Nothing gives some people more pleasure than ridiculing other people’s sad, antiquated technology. At a party two weeks ago, I gave an old friend a compact disc containing Mozart’s clarinet concerto.
“Who listens to CDs anymore?” sneered one of the guests. I do. I own 3,000 of them. I listen to them in my car, my office, my house, everywhere. My friend, defending me, said that he often played CDs on his portable music system. So it wasn’t like I’d given him a handful of vintage cartridges for his breech-loading musket, not realizing that he’d already sold it on eBay.
Nonetheless, people were eyeing me with pity, as the latest incarnation of Rip Van Winkle. As if I had given my friend a dot-matrix printer. Or a Nehru jacket.
I know that the CD has had it as a viable technology. Other ways of listening to music have superseded it, just as vinyl was tossed on the junk heap a generation ago. But there is always a possibility that a purged technology can climb back out of the crypt. In recent years, vinyl has made a remarkable comeback, in part because LPs sound better than compact discs or streaming music, and in part because vinyl aficionados love to be annoying. I myself own 1,000 LPs. And yes, I am annoying.
Why is it OK to continue to use some objects that have been around forever but moronic to use others? Nobody ever says: “You still use a frying pan? You pathetic loser.” Or, “Is that a glass you’re drinking water out of? A glass? I haven’t seen a glass since Foghat’s farewell tour.”
People scorn anyone who still listens to cassettes or watches VHS tapes. But hipsters can turn up in Starbucks with obsolete Smith-Corona typewriters, and somehow that’s cool. You are considered tragically unhip if you buy a desktop PC. But it’s OK to play the ukulele in public.
It’s not hard to see where this could lead.
“Are those shoes I see on your feet? I haven’t seen anyone wear shoes since the hottest computer operating system was DOS.”
“Let me get this straight: You still wear pants to work? Haven’t you ever heard of virtual relaxed-fit jeans?”

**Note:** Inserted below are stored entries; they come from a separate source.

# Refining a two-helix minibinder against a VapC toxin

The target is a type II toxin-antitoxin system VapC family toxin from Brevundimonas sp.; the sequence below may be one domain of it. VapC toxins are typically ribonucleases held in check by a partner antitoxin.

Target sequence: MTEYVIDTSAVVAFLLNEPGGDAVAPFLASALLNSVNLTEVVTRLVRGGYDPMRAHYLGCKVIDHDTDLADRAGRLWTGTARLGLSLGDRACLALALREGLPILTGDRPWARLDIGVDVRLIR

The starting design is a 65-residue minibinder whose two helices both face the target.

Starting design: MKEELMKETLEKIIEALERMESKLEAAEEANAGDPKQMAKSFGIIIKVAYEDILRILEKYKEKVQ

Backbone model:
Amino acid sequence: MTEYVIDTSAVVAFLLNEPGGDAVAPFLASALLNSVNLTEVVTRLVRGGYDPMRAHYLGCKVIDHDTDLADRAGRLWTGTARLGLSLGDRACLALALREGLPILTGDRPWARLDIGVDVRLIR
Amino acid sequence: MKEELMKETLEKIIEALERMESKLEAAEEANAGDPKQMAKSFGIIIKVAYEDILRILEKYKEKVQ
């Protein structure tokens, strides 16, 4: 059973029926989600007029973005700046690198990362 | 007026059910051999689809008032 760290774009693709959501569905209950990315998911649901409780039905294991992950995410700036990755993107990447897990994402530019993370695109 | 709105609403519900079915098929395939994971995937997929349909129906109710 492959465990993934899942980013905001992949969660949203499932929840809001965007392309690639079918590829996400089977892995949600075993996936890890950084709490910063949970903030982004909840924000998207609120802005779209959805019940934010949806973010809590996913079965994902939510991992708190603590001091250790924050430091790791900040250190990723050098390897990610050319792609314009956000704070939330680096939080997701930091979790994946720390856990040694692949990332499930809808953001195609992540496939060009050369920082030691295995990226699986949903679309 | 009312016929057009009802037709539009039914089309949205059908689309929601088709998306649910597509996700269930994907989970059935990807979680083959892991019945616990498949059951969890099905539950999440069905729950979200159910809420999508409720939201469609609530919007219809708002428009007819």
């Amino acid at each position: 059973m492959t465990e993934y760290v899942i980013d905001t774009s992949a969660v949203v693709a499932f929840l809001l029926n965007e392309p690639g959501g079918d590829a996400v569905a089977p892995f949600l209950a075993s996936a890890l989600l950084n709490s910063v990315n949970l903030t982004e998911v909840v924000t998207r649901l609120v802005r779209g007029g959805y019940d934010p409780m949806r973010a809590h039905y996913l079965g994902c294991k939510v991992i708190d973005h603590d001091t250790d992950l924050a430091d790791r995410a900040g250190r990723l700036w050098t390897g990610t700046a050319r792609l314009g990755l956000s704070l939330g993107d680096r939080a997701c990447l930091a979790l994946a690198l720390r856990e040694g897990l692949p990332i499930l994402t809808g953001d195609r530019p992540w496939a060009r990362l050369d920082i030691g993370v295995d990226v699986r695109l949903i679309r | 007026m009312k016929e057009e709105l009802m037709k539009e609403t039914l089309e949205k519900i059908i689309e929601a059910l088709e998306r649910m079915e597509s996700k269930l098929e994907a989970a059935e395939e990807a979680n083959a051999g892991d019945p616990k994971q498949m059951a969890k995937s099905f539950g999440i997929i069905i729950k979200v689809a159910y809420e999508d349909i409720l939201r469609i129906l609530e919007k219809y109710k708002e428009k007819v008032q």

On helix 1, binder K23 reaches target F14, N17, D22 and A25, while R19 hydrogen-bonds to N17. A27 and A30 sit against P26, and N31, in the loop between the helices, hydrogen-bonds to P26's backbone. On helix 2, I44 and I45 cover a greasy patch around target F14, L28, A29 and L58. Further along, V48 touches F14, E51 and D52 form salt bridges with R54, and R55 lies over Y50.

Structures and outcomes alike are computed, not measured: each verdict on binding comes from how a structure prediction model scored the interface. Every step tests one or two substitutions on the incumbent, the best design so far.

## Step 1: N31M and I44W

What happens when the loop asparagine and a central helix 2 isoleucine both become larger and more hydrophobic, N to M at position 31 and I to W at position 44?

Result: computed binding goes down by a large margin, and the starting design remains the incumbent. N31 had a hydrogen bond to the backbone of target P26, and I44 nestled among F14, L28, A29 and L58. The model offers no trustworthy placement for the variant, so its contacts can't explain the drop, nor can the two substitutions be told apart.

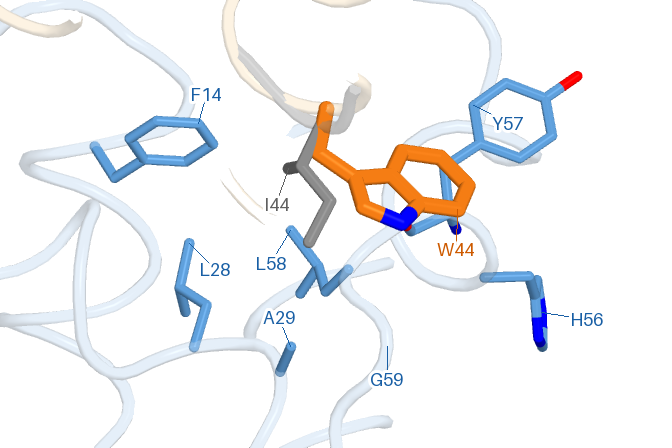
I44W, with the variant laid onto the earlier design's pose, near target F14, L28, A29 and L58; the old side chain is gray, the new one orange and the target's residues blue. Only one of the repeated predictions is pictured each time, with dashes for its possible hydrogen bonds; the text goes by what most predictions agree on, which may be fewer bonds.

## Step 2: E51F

“Is that a BLT you’re gnawing on? BLTs went out with Zip drives.”
Once an object becomes scorned, it ceases to be talked about. Yet it continues to exist. Much like the PC, the CD is a zombie technology that is still used by millions of people even though it is dead. Amazon still sells CDs. So does Best Buy. CDs are like white bread or unfiltered cigarettes or Steven Seagal movies. They may be dead, but they’re not yet buried.
CDs resemble horrible American lagers. Everyone sneers at these ghastly beverages, trumpeting the virtues of craft beers. Yet hundreds of millions of people still drink what purists view as swill. There’s simply no accounting for bad taste.
I do not own a black-and-white television, a pager or a VHS machine. But, yes, I still listen to CDs. After being mocked for my technological obsolescence at that party, I have now learned my lesson. I will no longer give CDs as gifts. I will no longer play CDs in front of millennials. When people come to my house, I will hide my 3,000 CDs in the basement, along with my galoshes and my eight-track player and my Kahlil Gibran books.
That said, I dream of the day when I can be the one who gets to mock someone in public for clinging to a hopelessly anachronistic product.
“You still eat cupcakes?” I will say in utter disbelief. “Gourmet cupcakes? I thought everyone had switched to designer gruel by now.”